И вот встают Париж и Лондон новый,
Лишенные, увы! лишь красоты
И славы той и мудрости торговой.
У зодчих поговорка есть одна:
Рим создан человеческой рукою,
Венеция богами создана;
Но каждый согласился бы со мною,
Что Петербург построил сатана.
("Петербург")
Наконец, в стихотворении "Памятник Петру Великому" появляется и образ "медного всадника", которому суждено было сыграть столь выдающуюся роль в русской культуре. Мицкевич изображает двух юношей, стоящих перед бронзовым колоссом Петра и укрывшихся от непогоды под одним плащом. Это сам Мицкевич, о чем-то задумавшийся, и Пушкин, который говорит ему "тихим голосом":
Царь Петр коня не укротил уздой,
Во весь опор летит скакун литой,
Топча людей, куда-то буйно рвется,
Сметая все, не зная, где предел.
Одним прыжком на край скалы взлетел,
Вот-вот он рухнет вниз и разобьется.
Но век прошел - стоит он, как стоял.
Так водопад из недр гранитных скал
Исторгнется и, скованный морозом,
Висит над бездной, обратившись в лед.
Но если солнце вольности блеснет
И с запада весна придет к России
Что станет с водопадом тирании?
Пушкин в примечании к "Медному Всаднику" учтиво и слегка иронично отказался от этих приписанных ему слов. На самом же деле такой разговор действительно происходил, только в нем участвовало не два, а три собеседника. Третьим был Вяземский, который и высказал тогда эти мысли о Петре и его роли, вложенные Мицкевичем в уста Пушкина. Слова Вяземского ярко запечатлелись и в сознании Пушкина, отобразившись потом в кульминационном моменте "Медного Всадника":
О мощный властелин судьбы!
Не так ли ты над самой бездной,
На высоте, уздой железной
Россию поднял на дыбы?
В своем экземпляре "Сочинений Пушкина" Вяземский приписал сбоку от этих стихов: "мое выражение, сказанное Мицкевичу и Пушкину, когда мы проходили мимо памятника. Петр скорее поднял Россию на дыбы, чем погнал ее вперед".
16
Точка зрения Пушкина на Петра и его дело, на историческую судьбу России в корне отличалась от взглядов Мицкевича. Гордиев узел российской государственности, по которому сплеча рубанул Мицкевич, был завязан намного более сложно и противоречиво, чем это представлялось польскому поэту. Пушкин не закрывал глаза на жестокость деспотических действий русского правительства, тяжким бременем ложившихся на народы Российской Империи; но он считал эти действия исторически оправданными и не ставил под сомнение их цивилизаторское значение. Как я уже говорил, в тридцатых годах Пушкин начинает мыслить исторически, стремится охватить всю картину в целом, не ограничиваясь уже одним только традиционным романтическим взглядом, предписывающим противостояние поэта и власти.

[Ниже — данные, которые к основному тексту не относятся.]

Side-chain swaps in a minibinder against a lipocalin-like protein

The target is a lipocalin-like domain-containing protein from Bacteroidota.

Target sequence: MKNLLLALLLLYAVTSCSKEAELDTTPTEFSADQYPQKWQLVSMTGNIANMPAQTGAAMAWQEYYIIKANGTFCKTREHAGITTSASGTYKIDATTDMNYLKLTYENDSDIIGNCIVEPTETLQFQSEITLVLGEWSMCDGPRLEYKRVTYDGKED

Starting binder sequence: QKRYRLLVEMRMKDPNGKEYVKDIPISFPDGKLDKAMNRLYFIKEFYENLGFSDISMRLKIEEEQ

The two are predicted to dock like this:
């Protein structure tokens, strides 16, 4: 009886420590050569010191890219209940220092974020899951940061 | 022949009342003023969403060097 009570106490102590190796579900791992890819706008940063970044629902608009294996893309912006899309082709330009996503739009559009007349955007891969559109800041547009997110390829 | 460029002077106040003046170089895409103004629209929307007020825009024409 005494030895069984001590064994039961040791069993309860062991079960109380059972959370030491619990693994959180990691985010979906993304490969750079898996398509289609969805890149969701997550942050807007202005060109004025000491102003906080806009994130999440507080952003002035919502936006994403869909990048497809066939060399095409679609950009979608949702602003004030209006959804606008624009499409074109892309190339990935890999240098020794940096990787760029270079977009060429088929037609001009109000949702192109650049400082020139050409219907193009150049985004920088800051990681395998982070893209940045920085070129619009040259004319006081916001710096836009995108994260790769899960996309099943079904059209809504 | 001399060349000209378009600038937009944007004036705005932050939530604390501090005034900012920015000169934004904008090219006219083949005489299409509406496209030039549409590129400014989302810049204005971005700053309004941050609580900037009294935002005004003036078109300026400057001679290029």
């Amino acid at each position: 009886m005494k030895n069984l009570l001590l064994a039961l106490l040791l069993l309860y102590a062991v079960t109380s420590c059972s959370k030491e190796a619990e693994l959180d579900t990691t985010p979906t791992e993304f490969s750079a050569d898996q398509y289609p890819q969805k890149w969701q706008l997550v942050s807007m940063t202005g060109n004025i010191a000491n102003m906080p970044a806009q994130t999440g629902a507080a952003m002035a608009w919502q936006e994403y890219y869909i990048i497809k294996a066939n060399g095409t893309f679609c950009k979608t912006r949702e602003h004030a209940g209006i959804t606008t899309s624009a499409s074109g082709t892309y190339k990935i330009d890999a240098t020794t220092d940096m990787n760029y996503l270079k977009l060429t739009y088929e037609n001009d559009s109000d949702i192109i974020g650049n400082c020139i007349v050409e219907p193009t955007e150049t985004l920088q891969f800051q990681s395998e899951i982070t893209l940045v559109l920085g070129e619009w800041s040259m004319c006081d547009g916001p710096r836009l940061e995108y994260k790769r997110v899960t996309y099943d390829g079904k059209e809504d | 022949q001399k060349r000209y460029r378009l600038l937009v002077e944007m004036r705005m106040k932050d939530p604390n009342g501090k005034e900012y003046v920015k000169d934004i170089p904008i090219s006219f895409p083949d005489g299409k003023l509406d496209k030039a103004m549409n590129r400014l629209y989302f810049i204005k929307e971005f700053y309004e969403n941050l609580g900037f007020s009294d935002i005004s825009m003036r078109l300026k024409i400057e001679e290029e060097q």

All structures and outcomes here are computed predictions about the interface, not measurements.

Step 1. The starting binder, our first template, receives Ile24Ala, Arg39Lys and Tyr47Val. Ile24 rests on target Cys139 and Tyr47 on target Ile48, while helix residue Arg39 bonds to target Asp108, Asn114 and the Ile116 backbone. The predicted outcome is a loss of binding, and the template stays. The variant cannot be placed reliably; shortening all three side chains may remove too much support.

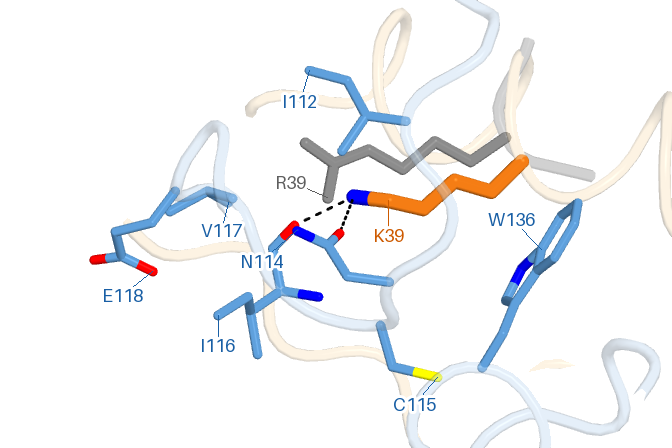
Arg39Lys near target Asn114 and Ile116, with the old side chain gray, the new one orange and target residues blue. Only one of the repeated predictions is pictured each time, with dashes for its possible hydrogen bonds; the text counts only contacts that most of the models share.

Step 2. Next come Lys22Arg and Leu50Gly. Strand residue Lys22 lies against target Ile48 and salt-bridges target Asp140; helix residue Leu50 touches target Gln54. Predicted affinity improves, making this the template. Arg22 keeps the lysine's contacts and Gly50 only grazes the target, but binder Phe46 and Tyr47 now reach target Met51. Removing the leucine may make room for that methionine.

Пушкин отверг концепцию Мицкевича, но противопоставил ей он не свод теоретических возражений, а цельное поэтическое произведение. Глубокое государственное мышление зрелого Пушкина отмечали многие современники; сам Мицкевич писал об этом: "слушая его рассуждения об иностранной или внутренней политике его страны, можно было принять его за человека, поседевшего в трудах на общественном поприще и ежедневно читающего отчеты всех парламентов". Но в ту плодотворную эпоху даже теоретические разногласия порождали произведения искусства; на этот раз, впрочем, они вызвали к жизни не просто поэтическое творение, но высшее, вершинное достижение русской поэзии и русской культуры в целом.
"Медный Всадник", писавшийся Пушкиным в Болдине с большим напряжением сил, стал самым значительным и самым совершенным его произведением. Творчество Пушкина по праву занимает центральное, основополагающее место в русской культуре; но права эти дает ему создание не всеобъемлющего "Евгения Онегина" или грациозного "Домика в Коломне", а прежде всего поэмы "Медный Всадник". Никогда еще до этого русская поэзия не поднималась на такую высоту. Художественное совершенство "Медного Всадника" не имеет себе равных в русской культуре, да и в европейской совсем немного найдется образцов, выдерживающих сравнение с этой поздней пушкинской поэмой. "Медный Всадник" это итоговое произведение Пушкина, обобщающее его размышления об исторической судьбе России; но в тексте поэмы нет никаких рассуждений и утверждений, там нет ничего отвлеченного, рационального - только образность, простая и прозрачная, но при этом настолько смелая, глубокая и символическая, что от нее временами захватывает дух. Рядом с этой образностью даже "Бородинская годовщина" уже кажется рифмованной публицистикой.